Common Conception #6:
In order to avoid injury, a weight belt should be worn at all times. There is absolutely no scientific evidence to support this theory. A belt produces a false sensation of security because it produces a tight, compressed feeling. In no way does this protect the muscles of the lower back. Learn proper technique and it’s almost impossible to injury yourself. Depend on a belt for protection and you’re headed for trouble.

Common Conception #7:
Rest is as good as sleep. Wrong! The body recuperates much more completely when in a deep sleep. Just being inactive doesn’t cut it. Nothing will make you feel weaker than being in a sleep deprived state. At the same time, almost any problem or illness can be cured with a good nights sleep. If you want the most muscle growth, sleep eight hours a night. Nine is better.

Common Conception #8:
Time released nutrients are better absorbed. The body absorbs nutrients in a very efficient manner called digestion. There’s no need for time released nutrients. Along

the same lines, constipation is a subject often addressed in those ancient health manuals yet almost never mentioned in contemporary bodybuilding magazines. No wonder – it isn’t exactly a compelling topic. What’s interesting to me is that the absorption of nutrients is such a hot topic but the proper elimination of waste may very well be the most important aspect in getting a constant flow of fresh nutrients to your muscles. Also, the longer you’re “backed up”, the more toxins are released into the bloodstream.

Common Conception #9:
Have a high glycemic carb drink immediately following a workout. Part of the reason for aerobic training is to deplete carb calories. Why put them right back? Protein would be a better choice but even this theory is overrated. The bloodstream contains nutrients, even after working out. (unless you’ve been fasting) Food timing isn’t an exact science. The body doesn’t know if your work out is over after you walked on the treadmill or after you walked home from the gym. The fact that your metabolism is elevated following a workout makes it a great time to burn excess calories. Rehydrate with water, not empty calorie sugar drinks.

Common Conception #10:
You don’t need supplements, only food. True, unless you want the biggest advantage that you can have. No doubt about it, many supplements are overpriced, underdosed and downright ineffective. What supplements such as vitamins and antioxidants will do is put the body in its ultimate anabolic state which in turn will lead to maximum muscle growth. They’ll also guard against overtraining and illness by saturating the system with the necessary nutrients for repair and recovery.

Nothing here is written in stone.
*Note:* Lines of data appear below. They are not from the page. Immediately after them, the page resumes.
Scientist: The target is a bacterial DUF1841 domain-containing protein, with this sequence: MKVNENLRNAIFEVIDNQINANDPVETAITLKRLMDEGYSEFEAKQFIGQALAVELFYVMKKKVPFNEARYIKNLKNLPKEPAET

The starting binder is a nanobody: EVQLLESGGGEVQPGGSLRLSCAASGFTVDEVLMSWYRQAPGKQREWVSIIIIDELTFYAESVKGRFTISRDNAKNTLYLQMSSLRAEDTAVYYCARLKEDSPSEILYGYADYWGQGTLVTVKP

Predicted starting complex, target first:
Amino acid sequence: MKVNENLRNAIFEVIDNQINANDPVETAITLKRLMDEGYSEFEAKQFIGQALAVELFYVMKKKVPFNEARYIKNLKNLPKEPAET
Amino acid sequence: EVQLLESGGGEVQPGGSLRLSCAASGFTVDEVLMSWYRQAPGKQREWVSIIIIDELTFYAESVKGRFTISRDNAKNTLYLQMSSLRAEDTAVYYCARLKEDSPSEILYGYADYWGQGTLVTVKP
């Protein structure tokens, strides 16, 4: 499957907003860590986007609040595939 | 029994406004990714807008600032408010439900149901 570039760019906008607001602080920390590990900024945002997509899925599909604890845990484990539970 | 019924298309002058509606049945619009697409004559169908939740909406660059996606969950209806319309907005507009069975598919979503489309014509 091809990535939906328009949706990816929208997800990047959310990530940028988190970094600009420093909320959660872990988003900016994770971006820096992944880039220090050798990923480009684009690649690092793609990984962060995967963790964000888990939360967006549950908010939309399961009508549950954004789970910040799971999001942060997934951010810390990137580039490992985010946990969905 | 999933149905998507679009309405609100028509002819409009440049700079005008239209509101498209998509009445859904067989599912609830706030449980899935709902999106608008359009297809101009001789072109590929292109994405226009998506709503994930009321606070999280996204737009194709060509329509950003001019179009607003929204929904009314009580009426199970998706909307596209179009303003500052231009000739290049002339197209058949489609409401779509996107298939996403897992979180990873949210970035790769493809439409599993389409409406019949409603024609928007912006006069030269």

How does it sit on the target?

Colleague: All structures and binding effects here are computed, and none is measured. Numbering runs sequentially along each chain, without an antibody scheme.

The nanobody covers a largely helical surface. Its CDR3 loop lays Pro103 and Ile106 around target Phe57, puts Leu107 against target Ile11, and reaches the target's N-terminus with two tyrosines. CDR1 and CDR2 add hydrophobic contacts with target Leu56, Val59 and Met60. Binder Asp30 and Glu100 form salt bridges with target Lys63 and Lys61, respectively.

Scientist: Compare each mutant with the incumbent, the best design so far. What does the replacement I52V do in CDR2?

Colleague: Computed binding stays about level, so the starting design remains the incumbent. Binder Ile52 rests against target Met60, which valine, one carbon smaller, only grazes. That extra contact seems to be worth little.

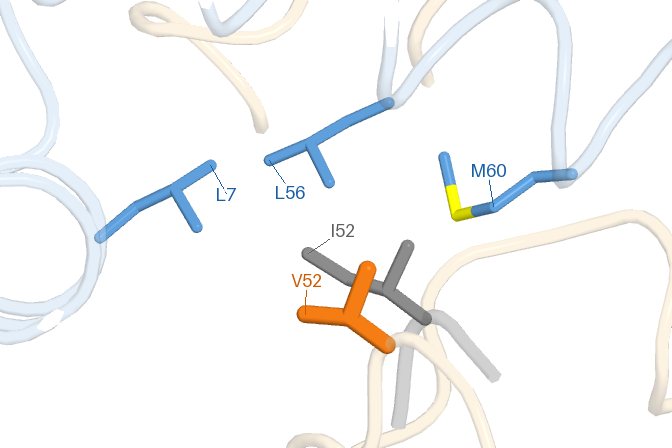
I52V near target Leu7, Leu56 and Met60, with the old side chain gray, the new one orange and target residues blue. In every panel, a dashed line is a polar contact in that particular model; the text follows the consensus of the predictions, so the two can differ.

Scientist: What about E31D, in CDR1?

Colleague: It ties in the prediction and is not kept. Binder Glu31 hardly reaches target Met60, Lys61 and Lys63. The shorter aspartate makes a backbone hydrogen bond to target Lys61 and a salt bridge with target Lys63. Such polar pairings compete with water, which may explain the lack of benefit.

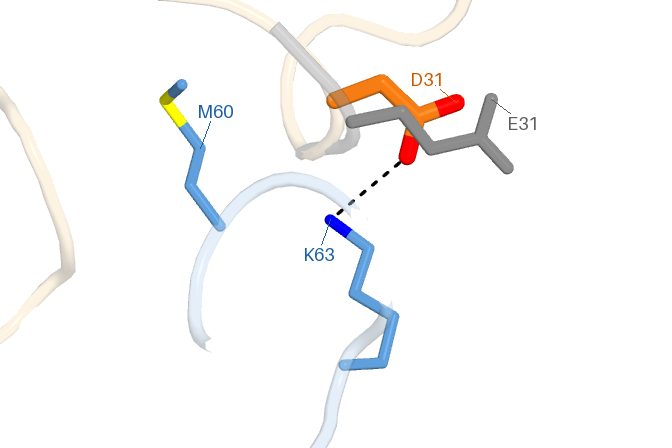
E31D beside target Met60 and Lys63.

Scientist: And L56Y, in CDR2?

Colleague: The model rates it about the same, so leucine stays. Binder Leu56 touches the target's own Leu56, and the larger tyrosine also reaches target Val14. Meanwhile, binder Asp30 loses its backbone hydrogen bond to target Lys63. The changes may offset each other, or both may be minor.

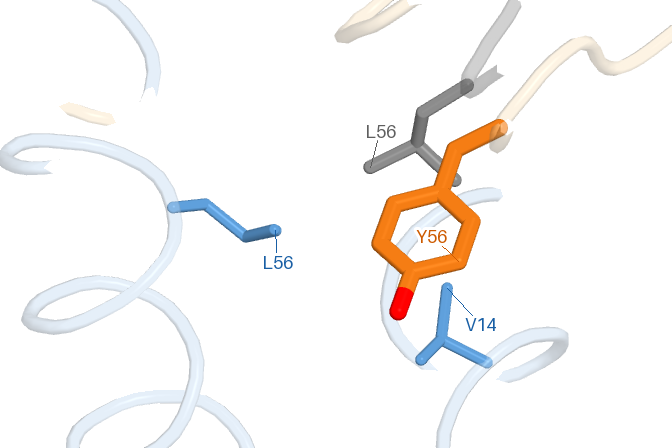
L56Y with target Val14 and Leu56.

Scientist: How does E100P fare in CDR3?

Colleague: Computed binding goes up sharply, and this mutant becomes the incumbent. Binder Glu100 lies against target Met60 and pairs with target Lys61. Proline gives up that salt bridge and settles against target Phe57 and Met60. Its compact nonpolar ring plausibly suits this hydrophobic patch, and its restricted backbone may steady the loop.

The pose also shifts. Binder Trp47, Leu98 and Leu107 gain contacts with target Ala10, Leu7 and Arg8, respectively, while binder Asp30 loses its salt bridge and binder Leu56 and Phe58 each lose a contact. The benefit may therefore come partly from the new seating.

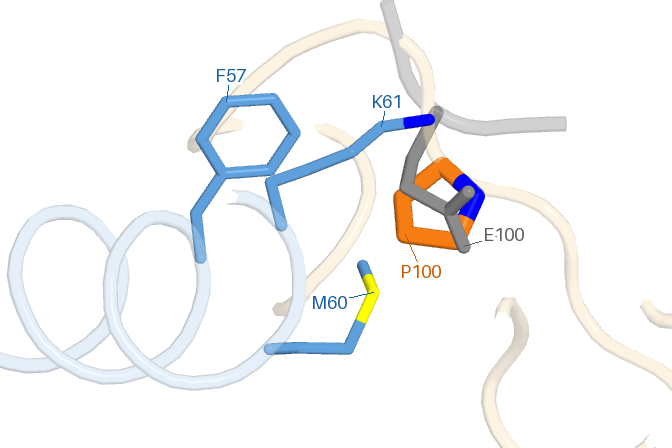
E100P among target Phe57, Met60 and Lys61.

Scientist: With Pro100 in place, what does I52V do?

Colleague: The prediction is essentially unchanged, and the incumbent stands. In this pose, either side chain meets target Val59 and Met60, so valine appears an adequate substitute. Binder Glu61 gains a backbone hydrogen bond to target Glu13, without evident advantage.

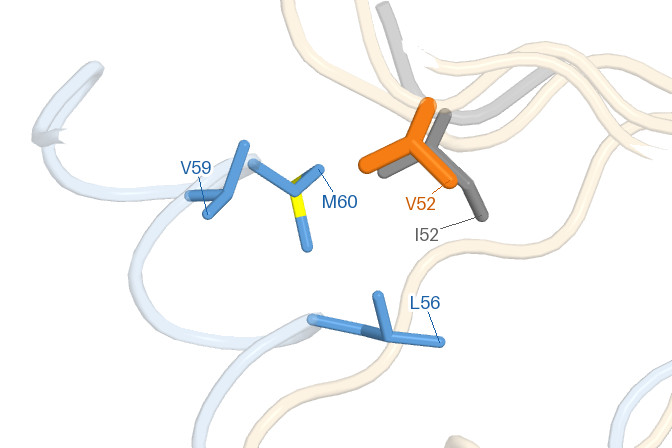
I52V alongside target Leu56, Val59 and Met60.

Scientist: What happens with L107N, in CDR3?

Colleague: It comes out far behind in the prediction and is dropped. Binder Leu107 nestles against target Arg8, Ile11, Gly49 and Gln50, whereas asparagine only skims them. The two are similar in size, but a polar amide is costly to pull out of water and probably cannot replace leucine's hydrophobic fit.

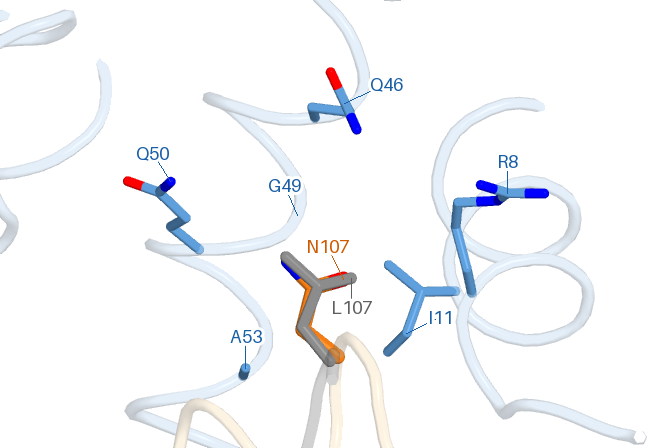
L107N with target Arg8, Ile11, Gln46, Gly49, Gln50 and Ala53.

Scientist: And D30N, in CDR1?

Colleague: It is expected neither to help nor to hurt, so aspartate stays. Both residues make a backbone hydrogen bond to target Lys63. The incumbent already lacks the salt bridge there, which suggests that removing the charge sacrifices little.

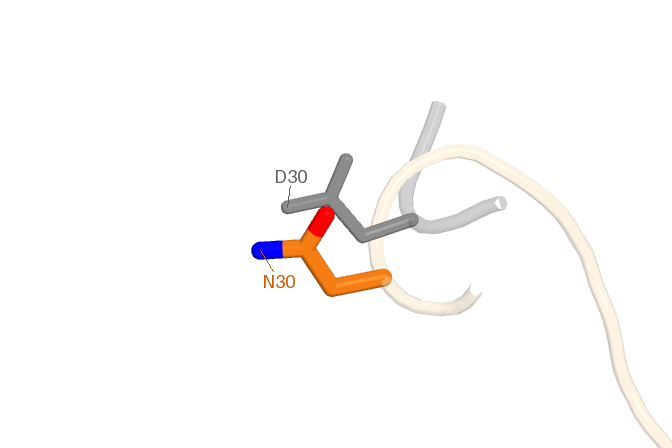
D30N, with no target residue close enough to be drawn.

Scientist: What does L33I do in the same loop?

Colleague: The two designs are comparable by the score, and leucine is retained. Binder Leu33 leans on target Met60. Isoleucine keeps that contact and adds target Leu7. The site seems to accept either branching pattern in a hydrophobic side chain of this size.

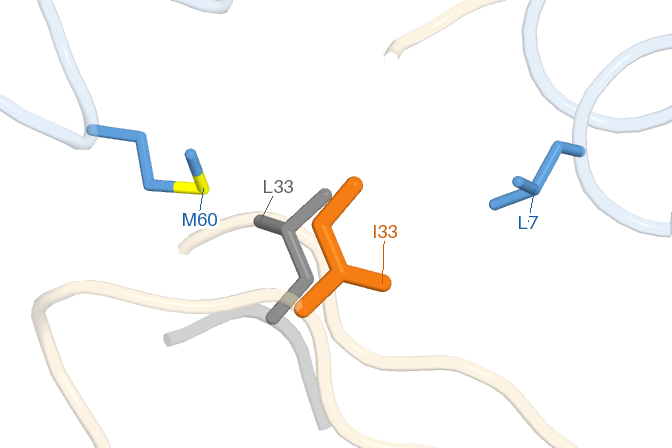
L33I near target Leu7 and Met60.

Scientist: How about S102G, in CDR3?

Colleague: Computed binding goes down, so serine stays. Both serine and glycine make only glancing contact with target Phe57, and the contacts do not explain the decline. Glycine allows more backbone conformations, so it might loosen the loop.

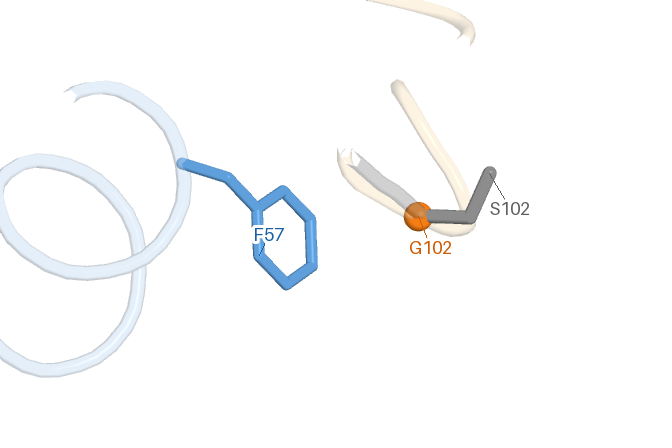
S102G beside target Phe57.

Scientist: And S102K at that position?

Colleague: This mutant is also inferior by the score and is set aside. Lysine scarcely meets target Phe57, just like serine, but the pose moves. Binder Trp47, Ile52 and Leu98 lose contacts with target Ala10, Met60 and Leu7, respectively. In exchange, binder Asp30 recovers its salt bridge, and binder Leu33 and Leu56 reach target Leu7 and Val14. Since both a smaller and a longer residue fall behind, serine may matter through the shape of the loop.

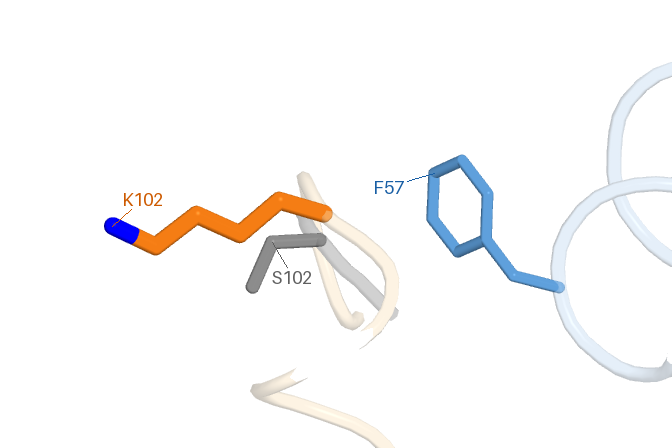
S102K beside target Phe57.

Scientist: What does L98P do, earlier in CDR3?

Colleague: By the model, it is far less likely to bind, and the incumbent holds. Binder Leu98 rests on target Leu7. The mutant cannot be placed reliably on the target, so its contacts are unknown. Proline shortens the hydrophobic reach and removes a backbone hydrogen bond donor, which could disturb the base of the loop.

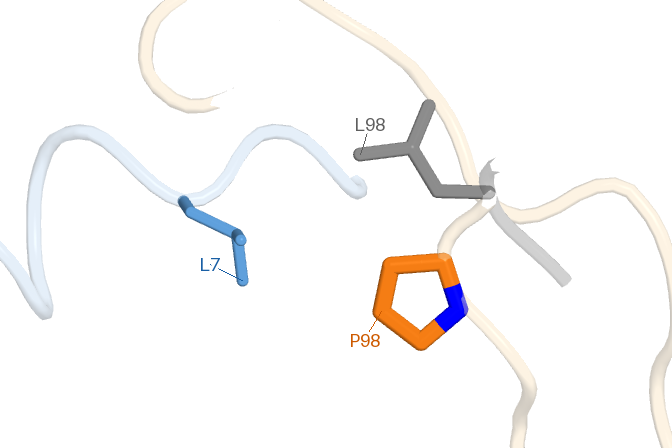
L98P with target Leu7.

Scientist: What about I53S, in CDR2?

If a particular practice has worked for you, by all means continue it. But if you’ve been wondering why something should be working, and isn’t – or if some ideas never quite clicked for you –it may be time to consider a new path. It isn’t always easy letting go of a belief you’ve followed for some time, but when something isn’t working for you, doesn’t it make more sense to let it go and move on to something that does? Think about it.